At my talk in Bilbao, I met an American artist, Lawrence S. Johnson, who lives in San Sebastian with a local woman whom he befriended while on a month-long 500-mile pilgrimage hike. Larry has read many of my books, found out about the talk via one of my tweets, and turned up. We spent a while day with Larry and his lady friend, it was great.

When we started walking, it was raining, but in a fairly mild, pleasant way. Larry and I walked on the wet sand and the ladies walked on the seaside promenade. I liked these cool layers of rock, turned at an angle.

At the end of the beaches along the bay we came to three iron sculptures, embedded into the rocks to make a piece called El Peine Del Viento, or The Comb Of The Wind, by the Basque sculptor Eduardo Chillida.

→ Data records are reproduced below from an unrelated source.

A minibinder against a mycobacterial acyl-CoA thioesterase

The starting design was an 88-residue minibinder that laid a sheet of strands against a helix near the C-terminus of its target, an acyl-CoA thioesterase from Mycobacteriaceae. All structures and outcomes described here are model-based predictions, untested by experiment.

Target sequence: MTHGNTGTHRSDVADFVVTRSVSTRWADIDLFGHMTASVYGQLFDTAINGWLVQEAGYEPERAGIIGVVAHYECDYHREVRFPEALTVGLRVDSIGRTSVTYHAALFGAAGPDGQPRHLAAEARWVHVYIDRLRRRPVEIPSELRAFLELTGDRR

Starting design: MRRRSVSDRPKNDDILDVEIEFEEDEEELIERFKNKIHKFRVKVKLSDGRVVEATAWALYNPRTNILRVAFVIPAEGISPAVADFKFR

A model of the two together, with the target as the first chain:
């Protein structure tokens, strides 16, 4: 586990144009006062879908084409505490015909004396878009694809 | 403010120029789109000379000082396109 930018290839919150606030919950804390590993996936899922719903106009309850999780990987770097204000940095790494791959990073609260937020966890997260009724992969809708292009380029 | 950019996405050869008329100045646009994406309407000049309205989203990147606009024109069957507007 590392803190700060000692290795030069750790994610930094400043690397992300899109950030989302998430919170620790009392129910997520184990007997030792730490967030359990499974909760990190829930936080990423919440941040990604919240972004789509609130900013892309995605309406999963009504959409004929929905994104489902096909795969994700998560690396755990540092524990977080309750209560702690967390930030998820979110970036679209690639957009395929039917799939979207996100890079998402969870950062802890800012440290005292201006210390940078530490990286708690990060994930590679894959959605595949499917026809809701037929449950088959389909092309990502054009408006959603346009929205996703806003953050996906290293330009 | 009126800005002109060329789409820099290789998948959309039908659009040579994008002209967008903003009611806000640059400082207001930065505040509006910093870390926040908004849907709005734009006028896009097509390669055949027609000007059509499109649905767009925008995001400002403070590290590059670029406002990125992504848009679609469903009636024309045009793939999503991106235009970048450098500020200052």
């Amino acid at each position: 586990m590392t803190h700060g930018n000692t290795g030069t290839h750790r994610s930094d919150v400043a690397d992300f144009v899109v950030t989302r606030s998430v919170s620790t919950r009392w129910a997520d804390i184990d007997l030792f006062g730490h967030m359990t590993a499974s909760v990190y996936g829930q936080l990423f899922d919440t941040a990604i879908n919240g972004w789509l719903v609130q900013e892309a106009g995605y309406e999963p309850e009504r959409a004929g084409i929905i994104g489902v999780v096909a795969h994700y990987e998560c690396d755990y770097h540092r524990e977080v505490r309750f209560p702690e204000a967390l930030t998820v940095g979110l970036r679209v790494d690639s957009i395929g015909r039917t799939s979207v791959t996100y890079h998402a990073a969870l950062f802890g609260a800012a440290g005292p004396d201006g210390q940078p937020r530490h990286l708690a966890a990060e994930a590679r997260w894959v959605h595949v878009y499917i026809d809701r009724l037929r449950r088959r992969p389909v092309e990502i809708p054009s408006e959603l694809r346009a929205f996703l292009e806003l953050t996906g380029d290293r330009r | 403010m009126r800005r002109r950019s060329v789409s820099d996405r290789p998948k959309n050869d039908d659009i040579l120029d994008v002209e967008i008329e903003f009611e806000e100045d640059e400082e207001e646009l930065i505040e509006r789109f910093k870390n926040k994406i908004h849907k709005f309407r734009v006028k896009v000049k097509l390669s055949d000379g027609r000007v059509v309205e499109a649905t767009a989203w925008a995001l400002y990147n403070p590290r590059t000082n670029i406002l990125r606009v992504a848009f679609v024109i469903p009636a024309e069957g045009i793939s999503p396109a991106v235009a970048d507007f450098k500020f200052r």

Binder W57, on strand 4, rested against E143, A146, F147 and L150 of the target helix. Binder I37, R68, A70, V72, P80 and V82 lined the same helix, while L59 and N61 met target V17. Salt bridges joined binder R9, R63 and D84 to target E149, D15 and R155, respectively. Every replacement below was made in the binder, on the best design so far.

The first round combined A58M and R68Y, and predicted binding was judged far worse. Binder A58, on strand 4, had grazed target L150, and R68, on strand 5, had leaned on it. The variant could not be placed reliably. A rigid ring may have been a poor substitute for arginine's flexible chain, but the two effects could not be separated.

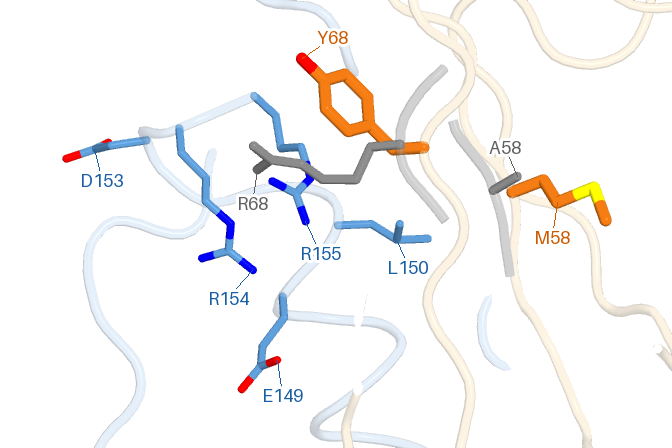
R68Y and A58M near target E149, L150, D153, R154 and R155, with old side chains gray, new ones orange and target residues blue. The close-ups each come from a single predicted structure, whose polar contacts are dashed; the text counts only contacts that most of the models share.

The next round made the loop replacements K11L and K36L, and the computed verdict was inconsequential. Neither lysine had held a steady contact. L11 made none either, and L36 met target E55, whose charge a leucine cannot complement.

And then we rode a 1912 funicular train a few hundred meters to on overlooking promontory. The control room for the train was a little bit unsettling—like the lab in the original movie of Frankenstein
.

Atop the promontory was a nearly inactive (as it was February) amusement park for kids, a fairly low-tech set up. I dug the entrance to the Casa Del Terror, or House Of Horror. I’ve always been very frightened of those places, and haven’t been in one since I was a kid.

I was surprised to see a fortune-telling machine modeled on a famous sculpture in Rome, the Boca de Verita, or Mouth of Truth. The story goes that if you put your hand inside the slot like mouth and say something, the stone won’t let you remove your hand if what you said wasn’t true. I actually wrote about this in my book Infinity and the Mind, years ago. My paradoxical thought was to put my hand into the mouth and say, “I will not be able to remove my hand,” getting a statement that’s true if and only if it’s false.

And in this off-the-grid kiddie park, there was my old friend the Boca, jammed in with Aladdin.

We slept in an old place called the Hotel Niza, with a nice view of the bay. On Friday night, there was a fair amount of noise from young people partying on the beach—they only partied on Friday, not on Thursday or Saturday. But on Friday they were up until four or five am.

The bay was amazing at night, with the beautiful lights reflecting off it. When we’d go out for supper at about 9 pm, we’d walk along the bay to the old town. This photo reminds me a little of a Van Gogh painting we saw at a show in San Francisco this winter.

In the mornings and again in the early evening, hundreds of people promenaded along the path by the beach. The trimmed trees look kind of like sea creatures here.

In the early morning, fanatical locals would change into their suits at a bathing-club downstairs and head into the surf.

A beautiful old carousel by the beach was decorated with paintings taken from the masterpieces of art—how European.

And then our week was over, and we made our way back home via the Serra sculpture in Bilbao.